* **What to work on**: The required answer is a copy of each line in the entries below that includes "with".

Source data
○ ○ ○ ○

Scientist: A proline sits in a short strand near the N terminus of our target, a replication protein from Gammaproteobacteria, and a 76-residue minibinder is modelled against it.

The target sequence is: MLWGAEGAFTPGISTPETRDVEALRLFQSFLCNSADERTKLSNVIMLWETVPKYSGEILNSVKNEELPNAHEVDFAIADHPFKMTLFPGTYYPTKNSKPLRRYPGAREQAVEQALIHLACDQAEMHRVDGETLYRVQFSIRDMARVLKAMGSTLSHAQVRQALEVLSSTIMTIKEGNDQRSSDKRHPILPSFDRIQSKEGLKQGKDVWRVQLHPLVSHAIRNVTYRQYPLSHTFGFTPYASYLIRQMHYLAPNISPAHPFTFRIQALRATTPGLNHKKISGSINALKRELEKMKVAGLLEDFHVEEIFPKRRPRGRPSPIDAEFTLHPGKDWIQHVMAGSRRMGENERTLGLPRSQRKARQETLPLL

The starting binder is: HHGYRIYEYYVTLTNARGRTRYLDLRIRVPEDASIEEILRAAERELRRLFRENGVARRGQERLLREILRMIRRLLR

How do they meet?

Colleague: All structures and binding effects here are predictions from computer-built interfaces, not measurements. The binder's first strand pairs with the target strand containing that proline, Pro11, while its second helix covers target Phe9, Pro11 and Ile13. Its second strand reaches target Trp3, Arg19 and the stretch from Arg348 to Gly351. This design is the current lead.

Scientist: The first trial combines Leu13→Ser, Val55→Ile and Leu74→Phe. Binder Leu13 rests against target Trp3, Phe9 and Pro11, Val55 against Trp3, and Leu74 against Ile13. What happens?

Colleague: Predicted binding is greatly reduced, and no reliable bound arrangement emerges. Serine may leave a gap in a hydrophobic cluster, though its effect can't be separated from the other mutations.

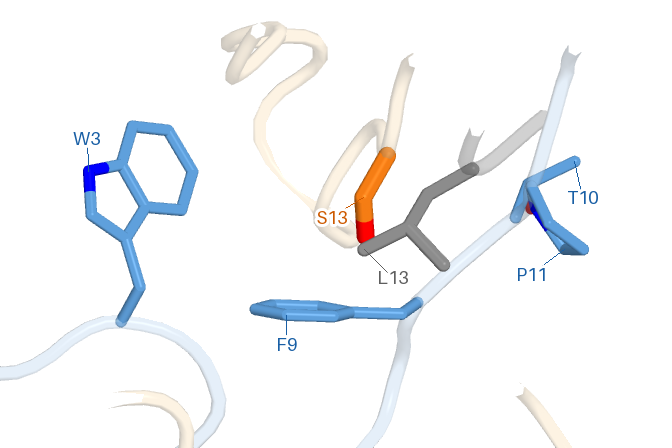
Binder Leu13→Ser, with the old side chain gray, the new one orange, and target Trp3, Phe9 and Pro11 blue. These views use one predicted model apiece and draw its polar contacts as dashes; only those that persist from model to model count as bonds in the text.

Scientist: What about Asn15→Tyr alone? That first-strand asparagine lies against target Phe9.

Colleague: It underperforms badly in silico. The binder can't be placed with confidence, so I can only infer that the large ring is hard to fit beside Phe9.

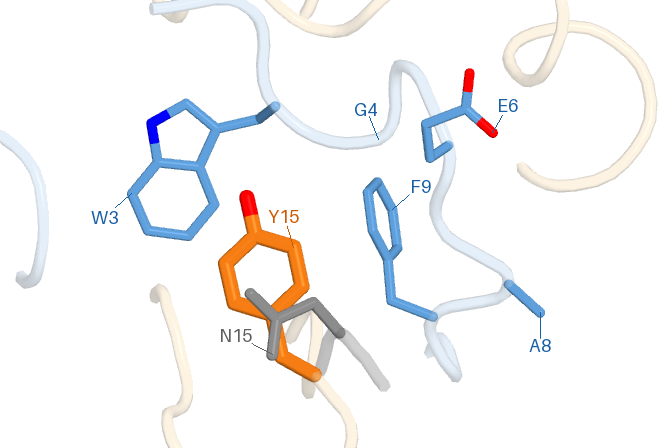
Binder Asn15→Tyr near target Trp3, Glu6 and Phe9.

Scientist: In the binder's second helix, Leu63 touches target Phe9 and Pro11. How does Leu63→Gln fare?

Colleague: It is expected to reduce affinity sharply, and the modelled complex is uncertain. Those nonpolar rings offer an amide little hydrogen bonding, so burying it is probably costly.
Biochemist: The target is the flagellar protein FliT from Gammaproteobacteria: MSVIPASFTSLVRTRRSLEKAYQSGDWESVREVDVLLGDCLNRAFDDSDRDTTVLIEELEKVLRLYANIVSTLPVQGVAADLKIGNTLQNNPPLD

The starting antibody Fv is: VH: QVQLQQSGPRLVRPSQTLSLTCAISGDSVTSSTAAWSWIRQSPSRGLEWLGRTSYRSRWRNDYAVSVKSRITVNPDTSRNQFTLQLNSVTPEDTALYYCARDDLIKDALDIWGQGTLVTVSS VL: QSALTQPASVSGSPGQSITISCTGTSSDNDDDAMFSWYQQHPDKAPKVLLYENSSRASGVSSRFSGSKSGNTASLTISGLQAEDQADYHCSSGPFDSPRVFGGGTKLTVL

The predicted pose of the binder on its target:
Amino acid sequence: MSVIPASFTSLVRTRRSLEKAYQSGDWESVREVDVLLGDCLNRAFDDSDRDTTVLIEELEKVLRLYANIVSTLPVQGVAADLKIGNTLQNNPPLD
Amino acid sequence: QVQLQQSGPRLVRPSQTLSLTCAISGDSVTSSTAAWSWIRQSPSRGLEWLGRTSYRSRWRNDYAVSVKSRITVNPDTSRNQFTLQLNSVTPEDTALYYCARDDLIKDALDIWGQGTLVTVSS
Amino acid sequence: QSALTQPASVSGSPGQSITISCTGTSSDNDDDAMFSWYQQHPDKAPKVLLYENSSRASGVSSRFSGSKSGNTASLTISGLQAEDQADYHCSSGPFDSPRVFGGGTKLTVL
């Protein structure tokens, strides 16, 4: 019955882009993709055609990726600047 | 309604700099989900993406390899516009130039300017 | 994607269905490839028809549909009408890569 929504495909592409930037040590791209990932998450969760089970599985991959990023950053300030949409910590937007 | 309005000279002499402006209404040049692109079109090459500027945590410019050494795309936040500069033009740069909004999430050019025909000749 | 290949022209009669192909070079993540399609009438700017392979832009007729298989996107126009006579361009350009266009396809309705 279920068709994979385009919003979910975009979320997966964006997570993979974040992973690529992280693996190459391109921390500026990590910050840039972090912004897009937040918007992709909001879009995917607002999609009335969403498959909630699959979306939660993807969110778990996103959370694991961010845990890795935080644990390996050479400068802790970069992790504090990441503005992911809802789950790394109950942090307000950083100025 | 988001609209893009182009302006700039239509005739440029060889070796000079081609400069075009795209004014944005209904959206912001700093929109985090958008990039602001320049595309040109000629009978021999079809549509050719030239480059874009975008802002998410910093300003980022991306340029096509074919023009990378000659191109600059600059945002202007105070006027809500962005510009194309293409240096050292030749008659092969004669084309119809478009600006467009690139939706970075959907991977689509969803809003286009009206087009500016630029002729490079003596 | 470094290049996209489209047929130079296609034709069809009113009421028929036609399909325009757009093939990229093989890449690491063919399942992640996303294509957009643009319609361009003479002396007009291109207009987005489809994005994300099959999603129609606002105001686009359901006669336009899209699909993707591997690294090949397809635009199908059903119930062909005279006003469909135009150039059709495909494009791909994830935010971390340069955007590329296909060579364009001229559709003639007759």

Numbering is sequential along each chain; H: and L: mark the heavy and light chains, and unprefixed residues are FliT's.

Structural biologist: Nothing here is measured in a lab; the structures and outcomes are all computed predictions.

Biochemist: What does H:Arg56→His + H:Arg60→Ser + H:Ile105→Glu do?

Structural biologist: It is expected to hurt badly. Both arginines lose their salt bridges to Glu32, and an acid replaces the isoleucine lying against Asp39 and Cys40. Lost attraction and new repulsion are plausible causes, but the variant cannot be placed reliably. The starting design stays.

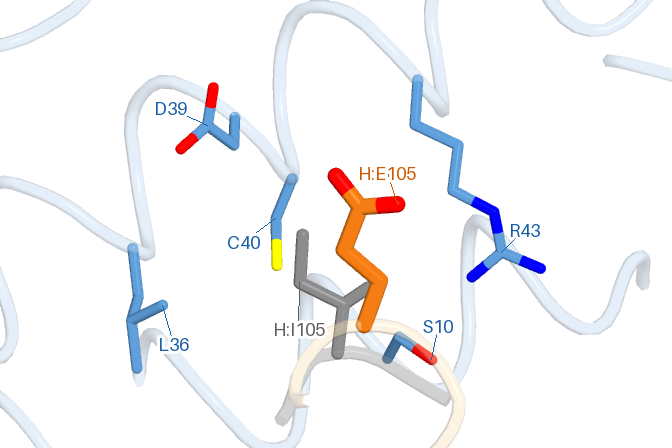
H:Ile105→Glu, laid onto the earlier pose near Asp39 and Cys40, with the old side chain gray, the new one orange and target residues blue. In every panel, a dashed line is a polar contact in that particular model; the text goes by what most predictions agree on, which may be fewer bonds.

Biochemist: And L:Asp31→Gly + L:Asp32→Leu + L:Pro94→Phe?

○ ○ ○ ○

* **Exercise solution**:
Colleague: All structures and binding effects here are predictions from computer-built interfaces, not measurements. The binder's first strand pairs with the target strand containing that proline, Pro11, while its second helix covers target Phe9, Pro11 and Ile13. Its second strand reaches target Trp3, Arg19 and the stretch from Arg348 to Gly351. This design is the current lead.
Binder Leu13→Ser, with the old side chain gray, the new one orange, and target Trp3, Phe9 and Pro11 blue. These views use one predicted model apiece and draw its polar contacts as dashes; only those that persist from model to model count as bonds in the text.
Colleague: It underperforms badly in silico. The binder can't be placed with confidence, so I can only infer that the large ring is hard to fit beside Phe9.
H:Ile105→Glu, laid onto the earlier pose near Asp39 and Cys40, with the old side chain gray, the new one orange and target residues blue. In every panel, a dashed line is a polar contact in that particular model; the text goes by what most predictions agree on, which may be fewer bonds.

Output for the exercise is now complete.